= What you have to do =
Print exactly the lines of the listing below from the one containing "Scientist: What about" through the final line, both included, and no pictures.

= Supplied records =
= = = =

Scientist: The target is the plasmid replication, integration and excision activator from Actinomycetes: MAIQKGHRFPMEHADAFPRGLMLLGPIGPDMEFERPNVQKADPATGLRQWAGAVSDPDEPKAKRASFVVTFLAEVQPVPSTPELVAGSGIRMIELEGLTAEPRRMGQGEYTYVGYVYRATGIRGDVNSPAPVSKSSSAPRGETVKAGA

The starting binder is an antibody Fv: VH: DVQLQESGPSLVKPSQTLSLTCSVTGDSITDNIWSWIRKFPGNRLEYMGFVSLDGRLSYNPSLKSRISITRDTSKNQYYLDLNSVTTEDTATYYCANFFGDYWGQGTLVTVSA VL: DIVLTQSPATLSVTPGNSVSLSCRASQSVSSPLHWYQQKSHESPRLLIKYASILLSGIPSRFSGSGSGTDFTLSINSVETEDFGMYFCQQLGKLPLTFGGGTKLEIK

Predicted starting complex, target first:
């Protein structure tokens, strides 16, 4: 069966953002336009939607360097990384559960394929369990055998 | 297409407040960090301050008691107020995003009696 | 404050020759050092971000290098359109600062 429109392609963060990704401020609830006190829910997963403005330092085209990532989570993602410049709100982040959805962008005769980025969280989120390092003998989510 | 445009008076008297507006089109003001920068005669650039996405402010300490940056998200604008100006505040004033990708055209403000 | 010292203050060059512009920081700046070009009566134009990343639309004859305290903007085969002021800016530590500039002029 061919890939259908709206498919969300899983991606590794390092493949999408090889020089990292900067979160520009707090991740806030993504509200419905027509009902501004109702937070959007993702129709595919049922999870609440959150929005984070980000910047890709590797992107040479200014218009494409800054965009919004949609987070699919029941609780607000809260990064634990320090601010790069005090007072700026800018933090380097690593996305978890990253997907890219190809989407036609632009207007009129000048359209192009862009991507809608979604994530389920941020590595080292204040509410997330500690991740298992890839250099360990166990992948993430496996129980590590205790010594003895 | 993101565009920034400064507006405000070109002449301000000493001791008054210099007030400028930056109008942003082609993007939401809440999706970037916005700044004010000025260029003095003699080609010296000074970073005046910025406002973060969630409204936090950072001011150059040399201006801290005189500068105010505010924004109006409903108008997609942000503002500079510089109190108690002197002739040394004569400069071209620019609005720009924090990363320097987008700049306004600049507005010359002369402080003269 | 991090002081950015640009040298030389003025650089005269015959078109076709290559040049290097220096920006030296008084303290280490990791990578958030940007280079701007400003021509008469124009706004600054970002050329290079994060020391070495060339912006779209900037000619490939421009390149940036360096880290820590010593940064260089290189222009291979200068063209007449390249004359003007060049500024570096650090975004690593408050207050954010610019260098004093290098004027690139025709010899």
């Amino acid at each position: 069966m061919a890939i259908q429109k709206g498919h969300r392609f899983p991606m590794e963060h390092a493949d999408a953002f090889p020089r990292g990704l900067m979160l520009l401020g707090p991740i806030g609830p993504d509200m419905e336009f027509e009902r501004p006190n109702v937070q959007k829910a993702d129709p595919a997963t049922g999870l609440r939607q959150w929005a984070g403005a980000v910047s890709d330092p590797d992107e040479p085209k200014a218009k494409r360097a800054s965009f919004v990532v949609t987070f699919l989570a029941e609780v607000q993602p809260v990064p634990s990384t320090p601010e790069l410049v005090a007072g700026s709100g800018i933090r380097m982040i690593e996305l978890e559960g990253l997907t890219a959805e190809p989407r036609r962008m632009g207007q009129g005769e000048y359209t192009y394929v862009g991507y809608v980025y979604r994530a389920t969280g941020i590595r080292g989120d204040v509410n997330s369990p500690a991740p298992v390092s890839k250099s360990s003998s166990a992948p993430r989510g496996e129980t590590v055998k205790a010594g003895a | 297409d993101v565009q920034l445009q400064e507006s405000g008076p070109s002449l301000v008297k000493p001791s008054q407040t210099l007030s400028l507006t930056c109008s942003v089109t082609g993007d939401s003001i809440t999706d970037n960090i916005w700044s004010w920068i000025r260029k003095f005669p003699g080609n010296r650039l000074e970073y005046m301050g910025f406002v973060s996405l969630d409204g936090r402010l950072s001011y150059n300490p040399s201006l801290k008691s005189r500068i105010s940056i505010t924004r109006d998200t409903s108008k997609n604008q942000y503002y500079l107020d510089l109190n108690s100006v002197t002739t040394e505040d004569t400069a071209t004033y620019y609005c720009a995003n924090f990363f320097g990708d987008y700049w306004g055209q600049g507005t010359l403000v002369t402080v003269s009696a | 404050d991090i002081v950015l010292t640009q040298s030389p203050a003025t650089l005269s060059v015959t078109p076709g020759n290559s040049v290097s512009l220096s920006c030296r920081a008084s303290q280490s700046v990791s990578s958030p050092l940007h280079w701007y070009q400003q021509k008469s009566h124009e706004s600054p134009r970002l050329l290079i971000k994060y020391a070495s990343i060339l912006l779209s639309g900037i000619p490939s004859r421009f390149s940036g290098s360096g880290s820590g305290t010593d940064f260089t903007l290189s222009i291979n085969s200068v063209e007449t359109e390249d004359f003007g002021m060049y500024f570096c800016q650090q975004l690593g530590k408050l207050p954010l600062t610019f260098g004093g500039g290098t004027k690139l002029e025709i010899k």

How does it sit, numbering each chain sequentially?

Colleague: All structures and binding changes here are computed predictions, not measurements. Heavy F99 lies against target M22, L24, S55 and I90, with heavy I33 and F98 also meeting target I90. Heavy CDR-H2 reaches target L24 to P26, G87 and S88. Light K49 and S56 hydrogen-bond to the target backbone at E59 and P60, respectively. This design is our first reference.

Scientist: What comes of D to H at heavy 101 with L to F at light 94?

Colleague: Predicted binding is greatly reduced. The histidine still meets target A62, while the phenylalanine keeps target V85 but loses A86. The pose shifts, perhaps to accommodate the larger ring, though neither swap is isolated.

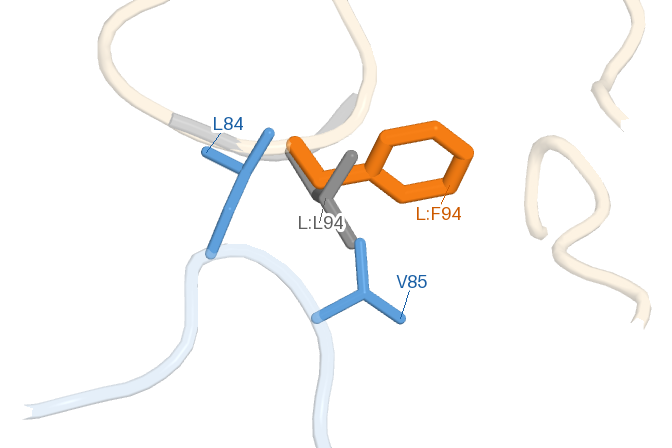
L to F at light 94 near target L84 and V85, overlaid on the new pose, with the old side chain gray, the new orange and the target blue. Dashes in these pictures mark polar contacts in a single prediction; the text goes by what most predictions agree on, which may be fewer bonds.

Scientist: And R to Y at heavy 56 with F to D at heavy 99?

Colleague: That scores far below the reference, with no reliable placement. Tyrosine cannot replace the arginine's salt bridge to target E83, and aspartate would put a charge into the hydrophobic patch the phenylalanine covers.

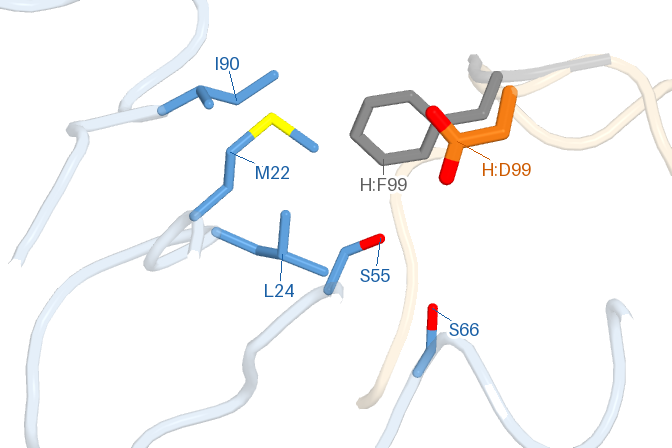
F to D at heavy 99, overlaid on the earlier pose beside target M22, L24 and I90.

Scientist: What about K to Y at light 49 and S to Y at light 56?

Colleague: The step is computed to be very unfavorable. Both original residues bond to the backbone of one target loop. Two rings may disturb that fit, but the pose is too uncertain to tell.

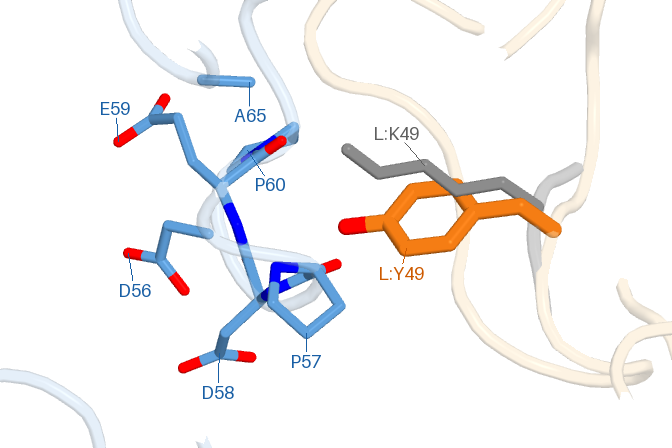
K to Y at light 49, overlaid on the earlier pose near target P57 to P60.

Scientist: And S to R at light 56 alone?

= = = =

= Result of the exercise =
Scientist: What about K to Y at light 49 and S to Y at light 56?

Colleague: The step is computed to be very unfavorable. Both original residues bond to the backbone of one target loop. Two rings may disturb that fit, but the pose is too uncertain to tell.

K to Y at light 49, overlaid on the earlier pose near target P57 to P60.

Scientist: And S to R at light 56 alone?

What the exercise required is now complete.